Updated

Consumers kept a tighter grip on their wallets in September, trimming spending by 0.3 percent after a summertime shopping spree that propelled a third quarter of strong economic growth.

The largest over-the-month decrease in spending in a year, reported Friday by the Commerce Department (search), came after consumer spending shot up by 1 percent in July and then another 1.1 percent in August. Consumers spent more lavishly earlier as they began to see the cash from President Bush's third round of tax cuts.

Economists had said in advance of Friday's report that the brisk pace of spending — which helped spur a 7.2 percent annual rate of growth in the third quarter — just couldn't be sustained. They had predicted that shoppers would rein in their finances in September, and they did just that.

Analysts had forecast a 0.1 percent decrease in spending. The 0.3 percent decline was the largest since a 0.4 percent drop in September 2002.

Americans' incomes, meanwhile, rose by 0.3 percent in September for the third month in a row.

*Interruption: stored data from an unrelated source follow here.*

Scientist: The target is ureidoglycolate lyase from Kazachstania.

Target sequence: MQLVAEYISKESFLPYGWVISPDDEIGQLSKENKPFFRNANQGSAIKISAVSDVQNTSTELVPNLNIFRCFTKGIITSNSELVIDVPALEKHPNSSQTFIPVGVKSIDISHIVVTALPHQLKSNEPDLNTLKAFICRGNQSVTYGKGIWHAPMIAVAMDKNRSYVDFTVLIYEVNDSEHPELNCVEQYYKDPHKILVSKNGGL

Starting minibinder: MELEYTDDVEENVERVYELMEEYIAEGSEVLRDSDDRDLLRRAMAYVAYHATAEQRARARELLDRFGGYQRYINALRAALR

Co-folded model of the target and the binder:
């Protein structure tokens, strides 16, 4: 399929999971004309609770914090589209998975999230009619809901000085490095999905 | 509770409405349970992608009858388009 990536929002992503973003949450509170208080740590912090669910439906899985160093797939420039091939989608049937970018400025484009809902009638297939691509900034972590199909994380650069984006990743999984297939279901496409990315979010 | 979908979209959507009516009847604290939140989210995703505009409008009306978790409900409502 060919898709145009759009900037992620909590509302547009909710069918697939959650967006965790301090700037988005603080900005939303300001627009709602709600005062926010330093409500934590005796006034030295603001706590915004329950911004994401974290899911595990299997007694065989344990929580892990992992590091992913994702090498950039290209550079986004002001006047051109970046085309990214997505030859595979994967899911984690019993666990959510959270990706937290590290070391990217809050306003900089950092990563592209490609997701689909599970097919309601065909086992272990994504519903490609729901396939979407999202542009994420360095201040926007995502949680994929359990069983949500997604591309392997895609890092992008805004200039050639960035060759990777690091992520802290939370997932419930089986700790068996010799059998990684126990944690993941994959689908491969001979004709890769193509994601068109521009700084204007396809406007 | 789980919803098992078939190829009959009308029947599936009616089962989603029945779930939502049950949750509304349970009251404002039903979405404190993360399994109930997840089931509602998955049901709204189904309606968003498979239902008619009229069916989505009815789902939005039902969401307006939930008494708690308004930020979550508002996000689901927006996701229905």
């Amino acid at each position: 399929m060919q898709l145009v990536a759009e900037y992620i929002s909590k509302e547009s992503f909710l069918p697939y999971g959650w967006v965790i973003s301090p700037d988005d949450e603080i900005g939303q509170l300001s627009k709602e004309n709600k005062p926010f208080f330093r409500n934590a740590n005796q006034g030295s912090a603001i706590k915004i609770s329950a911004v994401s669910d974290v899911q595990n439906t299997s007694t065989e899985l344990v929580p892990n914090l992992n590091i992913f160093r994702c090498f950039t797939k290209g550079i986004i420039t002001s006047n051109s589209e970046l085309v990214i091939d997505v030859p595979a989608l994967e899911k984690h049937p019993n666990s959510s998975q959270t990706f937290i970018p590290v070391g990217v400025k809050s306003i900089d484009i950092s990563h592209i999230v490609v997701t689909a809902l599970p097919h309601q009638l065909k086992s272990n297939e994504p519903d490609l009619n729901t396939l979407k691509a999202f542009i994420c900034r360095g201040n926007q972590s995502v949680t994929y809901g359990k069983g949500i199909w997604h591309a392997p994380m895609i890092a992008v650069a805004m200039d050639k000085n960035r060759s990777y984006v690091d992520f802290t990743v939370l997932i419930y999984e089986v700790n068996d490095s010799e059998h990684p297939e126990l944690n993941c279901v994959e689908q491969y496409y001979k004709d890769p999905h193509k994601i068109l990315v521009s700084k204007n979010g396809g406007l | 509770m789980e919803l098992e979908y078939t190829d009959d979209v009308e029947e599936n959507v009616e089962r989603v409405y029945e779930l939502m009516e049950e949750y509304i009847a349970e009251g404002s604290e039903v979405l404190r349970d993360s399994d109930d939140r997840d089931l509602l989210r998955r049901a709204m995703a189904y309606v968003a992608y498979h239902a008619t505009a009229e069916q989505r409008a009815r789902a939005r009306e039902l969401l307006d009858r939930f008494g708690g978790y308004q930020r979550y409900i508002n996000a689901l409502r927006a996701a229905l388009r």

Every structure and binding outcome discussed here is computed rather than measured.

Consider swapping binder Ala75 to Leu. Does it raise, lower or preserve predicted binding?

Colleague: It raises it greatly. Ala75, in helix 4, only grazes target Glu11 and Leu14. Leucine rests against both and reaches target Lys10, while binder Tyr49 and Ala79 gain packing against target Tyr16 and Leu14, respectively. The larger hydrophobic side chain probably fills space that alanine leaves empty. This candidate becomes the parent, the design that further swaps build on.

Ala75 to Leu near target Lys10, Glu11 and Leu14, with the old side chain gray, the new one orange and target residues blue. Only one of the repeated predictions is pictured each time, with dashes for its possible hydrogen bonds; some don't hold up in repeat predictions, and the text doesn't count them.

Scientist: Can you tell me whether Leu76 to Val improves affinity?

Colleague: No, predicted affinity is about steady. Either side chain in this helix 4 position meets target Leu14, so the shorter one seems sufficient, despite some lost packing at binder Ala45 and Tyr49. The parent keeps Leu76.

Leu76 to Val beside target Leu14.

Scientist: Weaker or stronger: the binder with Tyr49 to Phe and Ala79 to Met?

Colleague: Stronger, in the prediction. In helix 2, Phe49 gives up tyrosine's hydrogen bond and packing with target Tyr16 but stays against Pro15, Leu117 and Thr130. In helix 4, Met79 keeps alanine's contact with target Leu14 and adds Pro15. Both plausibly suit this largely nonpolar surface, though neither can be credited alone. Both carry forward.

That was slightly better than the 0.2 percent increase economists were calling for. Income growth is the fuel for future spending.

The spending and income figures are not adjusted for price changes.

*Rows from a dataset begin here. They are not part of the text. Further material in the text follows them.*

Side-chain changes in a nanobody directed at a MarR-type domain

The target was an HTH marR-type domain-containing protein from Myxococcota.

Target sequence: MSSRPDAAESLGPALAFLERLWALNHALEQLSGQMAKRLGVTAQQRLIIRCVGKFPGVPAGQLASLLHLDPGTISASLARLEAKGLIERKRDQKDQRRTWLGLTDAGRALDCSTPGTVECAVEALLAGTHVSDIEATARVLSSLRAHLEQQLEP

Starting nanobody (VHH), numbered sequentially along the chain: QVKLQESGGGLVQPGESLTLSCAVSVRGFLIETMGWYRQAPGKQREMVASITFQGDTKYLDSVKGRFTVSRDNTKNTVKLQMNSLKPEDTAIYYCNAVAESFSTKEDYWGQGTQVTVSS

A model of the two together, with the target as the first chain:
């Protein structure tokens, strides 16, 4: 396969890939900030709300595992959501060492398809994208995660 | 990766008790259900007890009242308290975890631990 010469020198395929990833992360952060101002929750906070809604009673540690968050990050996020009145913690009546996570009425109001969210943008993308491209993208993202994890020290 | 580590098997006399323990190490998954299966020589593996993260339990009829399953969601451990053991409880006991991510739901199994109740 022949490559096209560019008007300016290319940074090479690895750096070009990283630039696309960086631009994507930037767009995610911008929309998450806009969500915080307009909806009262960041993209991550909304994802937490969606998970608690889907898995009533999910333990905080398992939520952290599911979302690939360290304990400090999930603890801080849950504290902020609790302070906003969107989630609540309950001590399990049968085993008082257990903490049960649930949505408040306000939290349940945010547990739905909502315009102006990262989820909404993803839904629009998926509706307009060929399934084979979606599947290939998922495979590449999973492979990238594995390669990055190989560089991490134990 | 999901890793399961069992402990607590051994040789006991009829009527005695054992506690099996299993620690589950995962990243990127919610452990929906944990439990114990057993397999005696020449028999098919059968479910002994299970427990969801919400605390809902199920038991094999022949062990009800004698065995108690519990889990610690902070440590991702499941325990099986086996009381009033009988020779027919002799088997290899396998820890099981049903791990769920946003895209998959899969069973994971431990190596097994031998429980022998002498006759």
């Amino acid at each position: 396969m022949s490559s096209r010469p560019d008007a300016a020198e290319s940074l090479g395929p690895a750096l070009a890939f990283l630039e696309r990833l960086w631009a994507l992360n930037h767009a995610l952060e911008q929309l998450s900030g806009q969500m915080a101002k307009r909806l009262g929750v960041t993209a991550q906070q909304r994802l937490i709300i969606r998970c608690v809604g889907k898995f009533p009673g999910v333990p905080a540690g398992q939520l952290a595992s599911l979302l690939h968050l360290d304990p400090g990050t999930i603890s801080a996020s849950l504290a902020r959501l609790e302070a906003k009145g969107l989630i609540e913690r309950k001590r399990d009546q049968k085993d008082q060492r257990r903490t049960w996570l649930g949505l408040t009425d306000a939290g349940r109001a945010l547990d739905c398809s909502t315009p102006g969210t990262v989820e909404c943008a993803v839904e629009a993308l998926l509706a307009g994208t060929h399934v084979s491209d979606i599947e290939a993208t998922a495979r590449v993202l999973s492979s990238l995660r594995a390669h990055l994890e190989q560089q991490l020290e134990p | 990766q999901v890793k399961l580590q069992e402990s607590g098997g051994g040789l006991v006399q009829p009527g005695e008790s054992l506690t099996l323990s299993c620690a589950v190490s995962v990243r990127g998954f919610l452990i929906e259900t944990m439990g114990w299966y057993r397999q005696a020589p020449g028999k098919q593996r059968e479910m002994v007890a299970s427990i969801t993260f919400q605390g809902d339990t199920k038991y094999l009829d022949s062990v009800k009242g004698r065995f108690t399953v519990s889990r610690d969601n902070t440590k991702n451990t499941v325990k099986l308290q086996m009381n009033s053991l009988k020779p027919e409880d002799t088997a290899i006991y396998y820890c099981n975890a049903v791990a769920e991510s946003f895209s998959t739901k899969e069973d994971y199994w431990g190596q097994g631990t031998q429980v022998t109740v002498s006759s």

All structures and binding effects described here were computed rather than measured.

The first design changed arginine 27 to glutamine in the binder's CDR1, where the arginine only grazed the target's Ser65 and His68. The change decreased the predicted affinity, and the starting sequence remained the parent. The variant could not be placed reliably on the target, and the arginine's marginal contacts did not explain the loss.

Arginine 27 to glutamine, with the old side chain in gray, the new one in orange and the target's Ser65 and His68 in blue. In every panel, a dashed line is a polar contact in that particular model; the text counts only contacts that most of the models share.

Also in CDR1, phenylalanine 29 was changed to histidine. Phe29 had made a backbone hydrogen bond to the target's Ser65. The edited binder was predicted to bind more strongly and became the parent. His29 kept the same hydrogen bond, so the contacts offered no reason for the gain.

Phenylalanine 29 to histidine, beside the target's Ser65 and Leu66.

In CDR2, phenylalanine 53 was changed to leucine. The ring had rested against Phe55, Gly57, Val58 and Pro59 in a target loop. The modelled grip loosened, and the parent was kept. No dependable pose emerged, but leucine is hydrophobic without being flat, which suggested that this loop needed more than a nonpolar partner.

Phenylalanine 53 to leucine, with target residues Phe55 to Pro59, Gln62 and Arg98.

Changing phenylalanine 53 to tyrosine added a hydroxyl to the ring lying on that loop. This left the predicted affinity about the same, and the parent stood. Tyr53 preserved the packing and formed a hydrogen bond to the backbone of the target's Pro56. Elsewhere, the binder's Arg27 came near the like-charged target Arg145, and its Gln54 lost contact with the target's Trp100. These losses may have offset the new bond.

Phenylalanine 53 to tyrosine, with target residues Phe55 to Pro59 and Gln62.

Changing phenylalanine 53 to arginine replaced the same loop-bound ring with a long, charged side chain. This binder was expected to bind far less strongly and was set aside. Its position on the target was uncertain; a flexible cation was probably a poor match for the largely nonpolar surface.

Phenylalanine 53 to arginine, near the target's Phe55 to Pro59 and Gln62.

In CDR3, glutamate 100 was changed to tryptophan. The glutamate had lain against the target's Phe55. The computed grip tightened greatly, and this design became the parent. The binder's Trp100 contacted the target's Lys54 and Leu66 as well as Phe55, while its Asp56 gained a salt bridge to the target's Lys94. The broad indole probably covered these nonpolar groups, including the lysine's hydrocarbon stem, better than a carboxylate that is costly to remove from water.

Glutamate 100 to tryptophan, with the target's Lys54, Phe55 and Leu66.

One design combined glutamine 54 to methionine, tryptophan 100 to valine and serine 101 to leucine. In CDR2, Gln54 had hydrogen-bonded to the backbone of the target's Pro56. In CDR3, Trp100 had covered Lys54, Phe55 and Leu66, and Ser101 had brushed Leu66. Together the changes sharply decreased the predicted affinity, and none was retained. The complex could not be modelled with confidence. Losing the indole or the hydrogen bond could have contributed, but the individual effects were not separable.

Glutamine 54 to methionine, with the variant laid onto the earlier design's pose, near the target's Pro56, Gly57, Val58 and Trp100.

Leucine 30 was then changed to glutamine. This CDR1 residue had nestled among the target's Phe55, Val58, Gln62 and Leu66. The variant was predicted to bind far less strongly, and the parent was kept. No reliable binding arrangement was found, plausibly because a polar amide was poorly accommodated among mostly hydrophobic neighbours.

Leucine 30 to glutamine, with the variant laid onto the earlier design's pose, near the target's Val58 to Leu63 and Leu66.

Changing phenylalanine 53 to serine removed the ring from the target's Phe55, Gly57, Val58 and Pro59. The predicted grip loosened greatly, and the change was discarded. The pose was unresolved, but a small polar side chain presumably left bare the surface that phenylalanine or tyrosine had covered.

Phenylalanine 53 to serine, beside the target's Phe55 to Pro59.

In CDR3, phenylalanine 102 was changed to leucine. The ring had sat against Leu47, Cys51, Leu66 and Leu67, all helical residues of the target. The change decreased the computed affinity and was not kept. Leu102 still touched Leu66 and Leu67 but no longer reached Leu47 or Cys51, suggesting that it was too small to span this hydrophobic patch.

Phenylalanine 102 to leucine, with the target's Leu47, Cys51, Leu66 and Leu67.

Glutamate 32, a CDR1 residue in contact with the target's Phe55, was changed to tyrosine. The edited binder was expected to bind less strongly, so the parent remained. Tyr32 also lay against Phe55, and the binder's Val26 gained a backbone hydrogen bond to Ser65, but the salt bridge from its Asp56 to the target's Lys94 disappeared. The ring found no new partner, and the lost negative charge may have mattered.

Consumers, whose spending accounts for two-thirds of all economic activity in the United States, have been buying at a sufficient pace to keep the economic recovery from the 2001 recession moving forward.

Despite the slowdown in September, consumers helped propel economic growth as a whole in the third quarter to its strongest pace since 1984.

The economy in the July-to-September quarter grew at a red-hot 7.2 percent annual rate as consumers spent lavishly and businesses boosted investment.

Super-low short-term interest rates, the tax cuts and a refinancing wave helped to support spending and give the economy an energizing jolt in the summer.

The missing piece, however, for a sustained rebound is steady improvement in the nation's battered labor market, which has seen millions of job evaporate over the last three years, economists say. The risk: a prolonged sluggishness, or worse, a deterioration on the jobs front could crimp consumer spending, something that would slow the rebound.

Although economists are optimistic the job situation will get better, it is something that they are keeping a close eye on.

As the stimulus provided by the tax cuts fades, the economy is expected to slow but still grow at a solid rate of perhaps 4 percent in the final quarter of this year, economists say.

In September, consumer spending on "durable" goods — big-ticket items, such as cars and appliances, expected to last at least three years, was cut by 5.1 percent, reversing part of August's 3.8 percent gain.

But for "nondurables" such as food and clothes, consumers boosted spending by 0.3 percent in September, after a 1.4 percent increase the previous month. Consumer spending on services, meanwhile, rose 0.4 percent in September, up from a 0.3 percent gain in August.